[Problem requirements]: If a line in the following entries contains the string "affinity", it counts toward the total; report only that total.

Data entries

++++++++++

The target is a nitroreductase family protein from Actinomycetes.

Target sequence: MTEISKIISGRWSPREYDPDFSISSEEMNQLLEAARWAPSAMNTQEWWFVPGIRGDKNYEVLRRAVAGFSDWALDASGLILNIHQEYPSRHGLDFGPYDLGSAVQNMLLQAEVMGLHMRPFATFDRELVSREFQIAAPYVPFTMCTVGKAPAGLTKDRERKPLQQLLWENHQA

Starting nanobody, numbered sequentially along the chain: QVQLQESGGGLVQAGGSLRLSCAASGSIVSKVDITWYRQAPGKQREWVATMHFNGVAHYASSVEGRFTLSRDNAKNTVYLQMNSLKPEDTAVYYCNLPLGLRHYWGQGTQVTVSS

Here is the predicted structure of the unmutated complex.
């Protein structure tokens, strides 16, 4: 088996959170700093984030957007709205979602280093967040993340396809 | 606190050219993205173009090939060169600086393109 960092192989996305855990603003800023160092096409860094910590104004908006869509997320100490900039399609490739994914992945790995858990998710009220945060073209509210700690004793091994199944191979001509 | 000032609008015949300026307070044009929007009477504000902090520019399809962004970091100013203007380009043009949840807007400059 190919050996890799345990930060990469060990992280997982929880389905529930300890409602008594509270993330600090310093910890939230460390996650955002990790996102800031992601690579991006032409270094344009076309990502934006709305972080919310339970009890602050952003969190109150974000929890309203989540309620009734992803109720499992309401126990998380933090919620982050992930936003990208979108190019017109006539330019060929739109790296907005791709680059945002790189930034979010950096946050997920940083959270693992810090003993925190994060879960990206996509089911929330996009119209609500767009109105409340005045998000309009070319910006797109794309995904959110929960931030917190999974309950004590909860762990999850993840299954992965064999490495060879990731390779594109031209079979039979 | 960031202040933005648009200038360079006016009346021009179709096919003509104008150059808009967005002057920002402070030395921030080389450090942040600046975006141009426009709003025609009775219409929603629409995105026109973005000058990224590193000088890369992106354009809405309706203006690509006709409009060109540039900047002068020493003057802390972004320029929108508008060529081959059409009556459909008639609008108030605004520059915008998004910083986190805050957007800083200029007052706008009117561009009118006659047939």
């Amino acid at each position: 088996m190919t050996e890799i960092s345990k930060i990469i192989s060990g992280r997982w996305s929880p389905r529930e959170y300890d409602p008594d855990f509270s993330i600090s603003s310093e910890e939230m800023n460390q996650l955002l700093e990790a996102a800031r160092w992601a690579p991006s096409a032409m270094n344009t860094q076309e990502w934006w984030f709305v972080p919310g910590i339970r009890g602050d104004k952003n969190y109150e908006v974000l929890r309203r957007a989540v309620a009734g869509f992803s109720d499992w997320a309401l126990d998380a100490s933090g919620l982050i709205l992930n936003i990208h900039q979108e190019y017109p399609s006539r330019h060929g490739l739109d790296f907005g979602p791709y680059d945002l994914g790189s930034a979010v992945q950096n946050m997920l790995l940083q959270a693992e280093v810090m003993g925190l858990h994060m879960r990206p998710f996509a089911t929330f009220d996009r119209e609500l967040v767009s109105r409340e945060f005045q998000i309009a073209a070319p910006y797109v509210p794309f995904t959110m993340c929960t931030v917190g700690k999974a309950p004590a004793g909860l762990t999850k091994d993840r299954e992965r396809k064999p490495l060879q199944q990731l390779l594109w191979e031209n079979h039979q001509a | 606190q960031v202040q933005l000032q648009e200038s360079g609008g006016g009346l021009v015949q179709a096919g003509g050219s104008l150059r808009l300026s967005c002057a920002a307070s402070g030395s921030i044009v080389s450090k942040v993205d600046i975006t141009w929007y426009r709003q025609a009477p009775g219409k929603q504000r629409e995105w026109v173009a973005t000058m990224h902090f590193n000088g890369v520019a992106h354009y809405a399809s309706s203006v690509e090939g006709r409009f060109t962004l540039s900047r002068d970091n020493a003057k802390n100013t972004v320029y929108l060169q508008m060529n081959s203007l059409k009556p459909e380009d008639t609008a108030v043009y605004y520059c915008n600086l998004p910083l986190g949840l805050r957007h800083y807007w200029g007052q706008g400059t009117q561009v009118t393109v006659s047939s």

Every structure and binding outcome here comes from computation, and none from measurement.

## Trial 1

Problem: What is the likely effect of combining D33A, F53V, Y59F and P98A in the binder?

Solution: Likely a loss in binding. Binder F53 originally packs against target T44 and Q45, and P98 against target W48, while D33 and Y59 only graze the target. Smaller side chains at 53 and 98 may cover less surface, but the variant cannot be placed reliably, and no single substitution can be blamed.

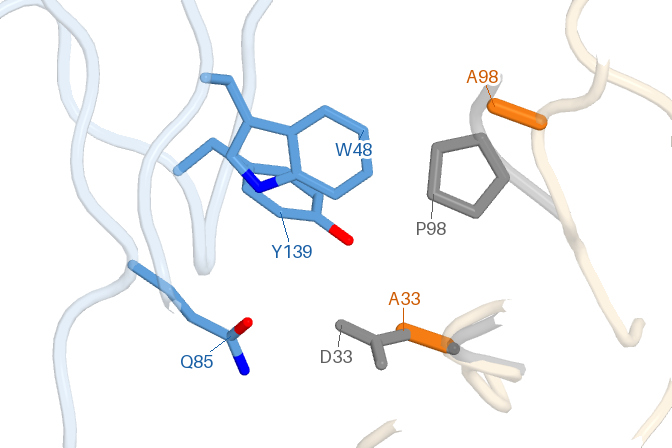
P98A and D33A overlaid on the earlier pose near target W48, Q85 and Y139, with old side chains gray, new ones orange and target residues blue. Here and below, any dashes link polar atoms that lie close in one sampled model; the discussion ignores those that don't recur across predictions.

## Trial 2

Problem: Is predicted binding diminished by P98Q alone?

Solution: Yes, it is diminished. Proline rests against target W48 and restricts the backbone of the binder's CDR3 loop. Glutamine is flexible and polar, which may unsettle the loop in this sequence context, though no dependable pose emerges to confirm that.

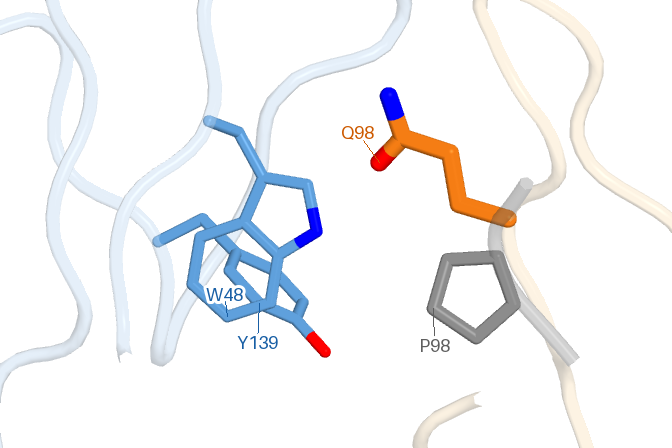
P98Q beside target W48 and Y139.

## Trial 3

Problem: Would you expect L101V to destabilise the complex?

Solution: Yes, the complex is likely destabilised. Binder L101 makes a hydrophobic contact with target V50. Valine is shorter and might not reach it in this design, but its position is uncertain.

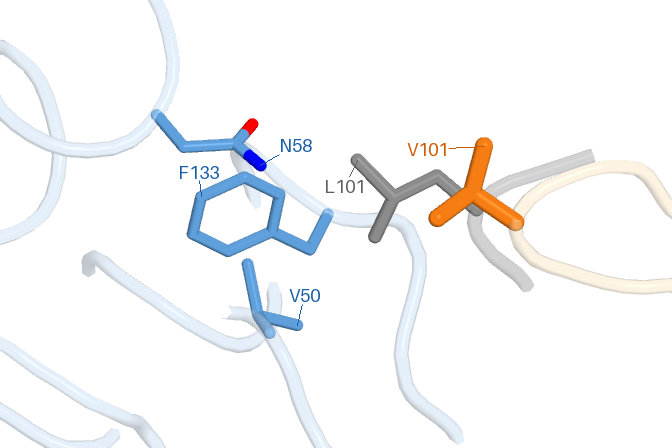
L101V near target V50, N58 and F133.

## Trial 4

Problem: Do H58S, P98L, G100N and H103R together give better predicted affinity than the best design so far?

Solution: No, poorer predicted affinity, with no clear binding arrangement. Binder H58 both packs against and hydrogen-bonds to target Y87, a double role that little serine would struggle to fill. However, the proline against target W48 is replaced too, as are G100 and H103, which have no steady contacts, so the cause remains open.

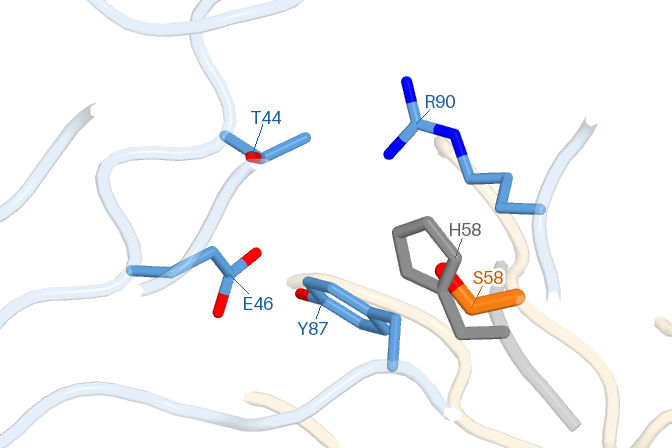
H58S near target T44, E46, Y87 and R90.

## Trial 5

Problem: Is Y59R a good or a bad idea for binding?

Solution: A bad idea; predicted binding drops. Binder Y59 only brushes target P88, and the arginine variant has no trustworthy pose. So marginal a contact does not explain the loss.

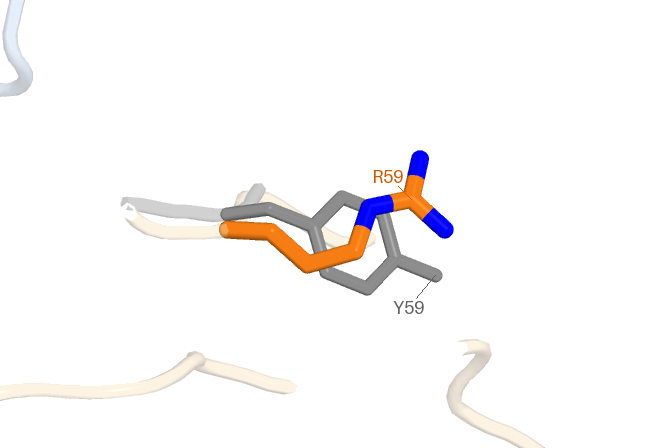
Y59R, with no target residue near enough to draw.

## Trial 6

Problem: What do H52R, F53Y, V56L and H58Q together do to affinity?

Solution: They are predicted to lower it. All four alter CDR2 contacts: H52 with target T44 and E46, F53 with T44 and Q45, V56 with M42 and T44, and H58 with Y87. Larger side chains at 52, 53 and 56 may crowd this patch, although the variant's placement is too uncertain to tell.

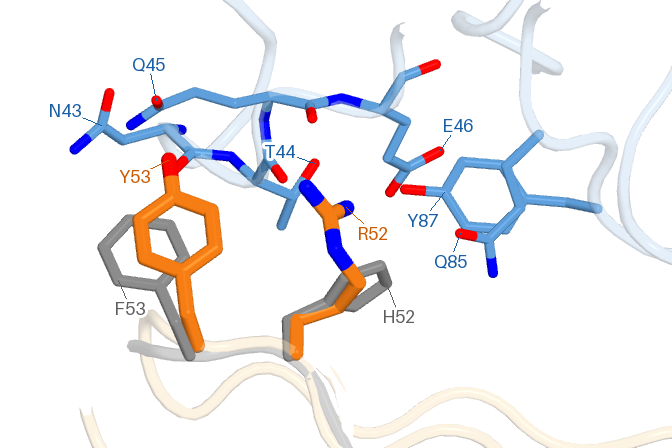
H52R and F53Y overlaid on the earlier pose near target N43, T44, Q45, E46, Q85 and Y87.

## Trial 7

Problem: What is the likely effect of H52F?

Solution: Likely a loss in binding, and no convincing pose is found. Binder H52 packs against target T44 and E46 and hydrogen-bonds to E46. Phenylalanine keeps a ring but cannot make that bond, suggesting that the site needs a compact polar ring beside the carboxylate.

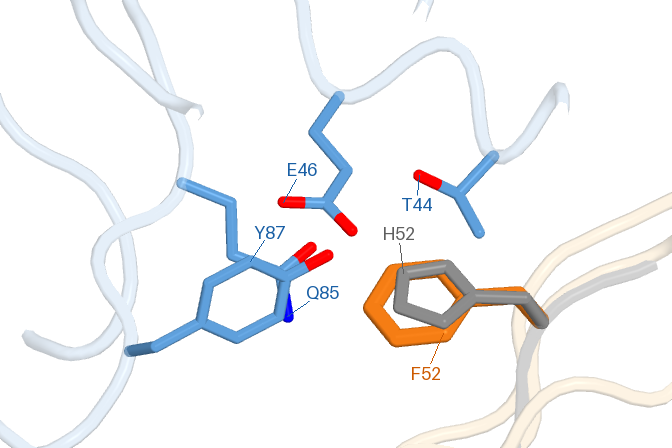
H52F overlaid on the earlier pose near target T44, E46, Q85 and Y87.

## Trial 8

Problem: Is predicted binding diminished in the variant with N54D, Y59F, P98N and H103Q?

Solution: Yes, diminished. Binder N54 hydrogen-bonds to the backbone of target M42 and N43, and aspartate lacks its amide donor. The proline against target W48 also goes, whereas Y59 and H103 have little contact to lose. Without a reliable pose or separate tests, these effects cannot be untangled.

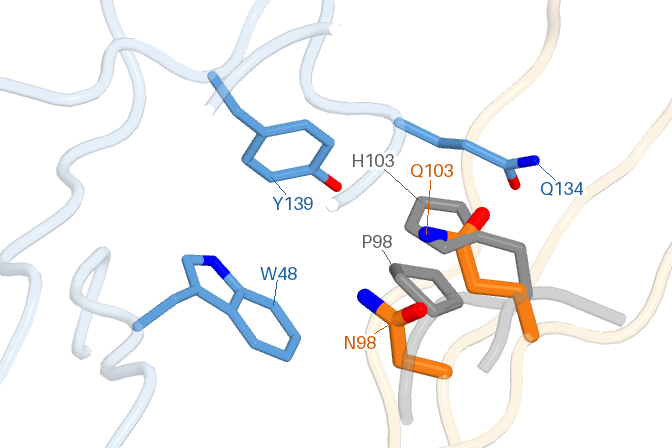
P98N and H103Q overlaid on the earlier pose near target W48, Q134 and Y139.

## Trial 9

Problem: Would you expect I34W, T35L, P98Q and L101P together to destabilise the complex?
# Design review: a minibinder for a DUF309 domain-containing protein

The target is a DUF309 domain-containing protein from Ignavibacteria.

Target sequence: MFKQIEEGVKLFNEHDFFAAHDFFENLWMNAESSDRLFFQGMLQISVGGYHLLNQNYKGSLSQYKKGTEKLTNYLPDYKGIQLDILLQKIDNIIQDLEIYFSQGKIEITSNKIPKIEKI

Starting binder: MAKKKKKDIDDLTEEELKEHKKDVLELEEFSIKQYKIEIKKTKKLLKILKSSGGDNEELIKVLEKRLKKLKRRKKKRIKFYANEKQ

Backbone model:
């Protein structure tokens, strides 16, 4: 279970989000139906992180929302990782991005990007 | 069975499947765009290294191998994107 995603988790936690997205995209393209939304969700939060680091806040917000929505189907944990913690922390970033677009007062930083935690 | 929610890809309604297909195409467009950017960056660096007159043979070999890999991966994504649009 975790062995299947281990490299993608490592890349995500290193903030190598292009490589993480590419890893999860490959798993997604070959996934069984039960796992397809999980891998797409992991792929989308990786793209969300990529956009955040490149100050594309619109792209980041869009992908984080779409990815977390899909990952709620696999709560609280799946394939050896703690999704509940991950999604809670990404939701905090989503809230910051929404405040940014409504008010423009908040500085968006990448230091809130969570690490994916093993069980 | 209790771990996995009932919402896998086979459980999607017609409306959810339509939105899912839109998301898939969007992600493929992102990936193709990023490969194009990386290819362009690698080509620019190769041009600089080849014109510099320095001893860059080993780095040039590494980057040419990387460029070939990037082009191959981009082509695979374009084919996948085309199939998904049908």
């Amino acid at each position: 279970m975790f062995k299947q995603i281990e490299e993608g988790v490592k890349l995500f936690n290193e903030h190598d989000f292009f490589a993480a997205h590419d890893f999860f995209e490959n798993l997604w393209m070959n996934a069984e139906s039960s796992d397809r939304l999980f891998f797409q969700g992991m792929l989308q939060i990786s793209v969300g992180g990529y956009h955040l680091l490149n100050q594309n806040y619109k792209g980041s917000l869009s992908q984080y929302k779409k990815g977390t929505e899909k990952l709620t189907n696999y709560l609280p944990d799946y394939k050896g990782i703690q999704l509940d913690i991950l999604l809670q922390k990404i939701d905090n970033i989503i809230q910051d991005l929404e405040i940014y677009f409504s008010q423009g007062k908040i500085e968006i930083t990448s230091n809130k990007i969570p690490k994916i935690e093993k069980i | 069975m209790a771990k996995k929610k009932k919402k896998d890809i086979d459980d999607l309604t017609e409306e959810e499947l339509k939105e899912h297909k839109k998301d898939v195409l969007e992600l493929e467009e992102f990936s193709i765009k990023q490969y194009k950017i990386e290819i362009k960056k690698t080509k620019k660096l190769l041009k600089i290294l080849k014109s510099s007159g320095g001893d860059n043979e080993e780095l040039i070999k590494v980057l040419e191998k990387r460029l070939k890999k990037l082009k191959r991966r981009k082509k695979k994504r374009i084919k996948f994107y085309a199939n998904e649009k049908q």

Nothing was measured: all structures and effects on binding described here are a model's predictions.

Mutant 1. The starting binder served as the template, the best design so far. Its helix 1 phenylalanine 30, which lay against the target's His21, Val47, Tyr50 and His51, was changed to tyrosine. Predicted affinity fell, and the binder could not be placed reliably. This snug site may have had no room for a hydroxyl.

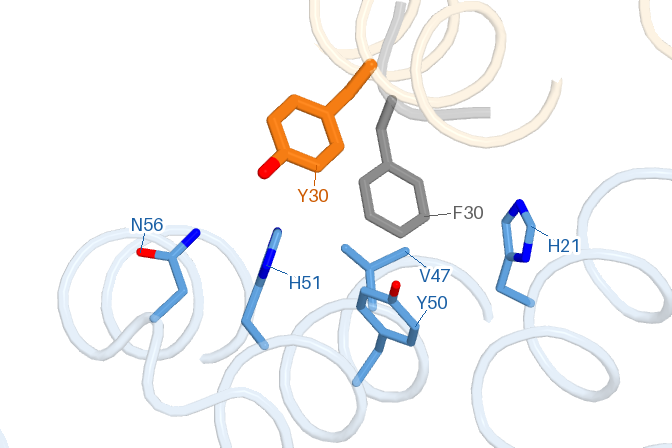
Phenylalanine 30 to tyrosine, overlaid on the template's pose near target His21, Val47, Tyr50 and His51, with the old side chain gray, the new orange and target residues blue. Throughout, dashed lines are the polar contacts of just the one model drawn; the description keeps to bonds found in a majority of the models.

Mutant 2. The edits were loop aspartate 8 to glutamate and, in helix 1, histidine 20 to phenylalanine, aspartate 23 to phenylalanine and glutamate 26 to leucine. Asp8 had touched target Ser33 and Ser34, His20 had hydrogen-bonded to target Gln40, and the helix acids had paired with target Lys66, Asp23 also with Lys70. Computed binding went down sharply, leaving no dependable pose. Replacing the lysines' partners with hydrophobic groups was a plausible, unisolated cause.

++++++++++

[Exercise response]: 4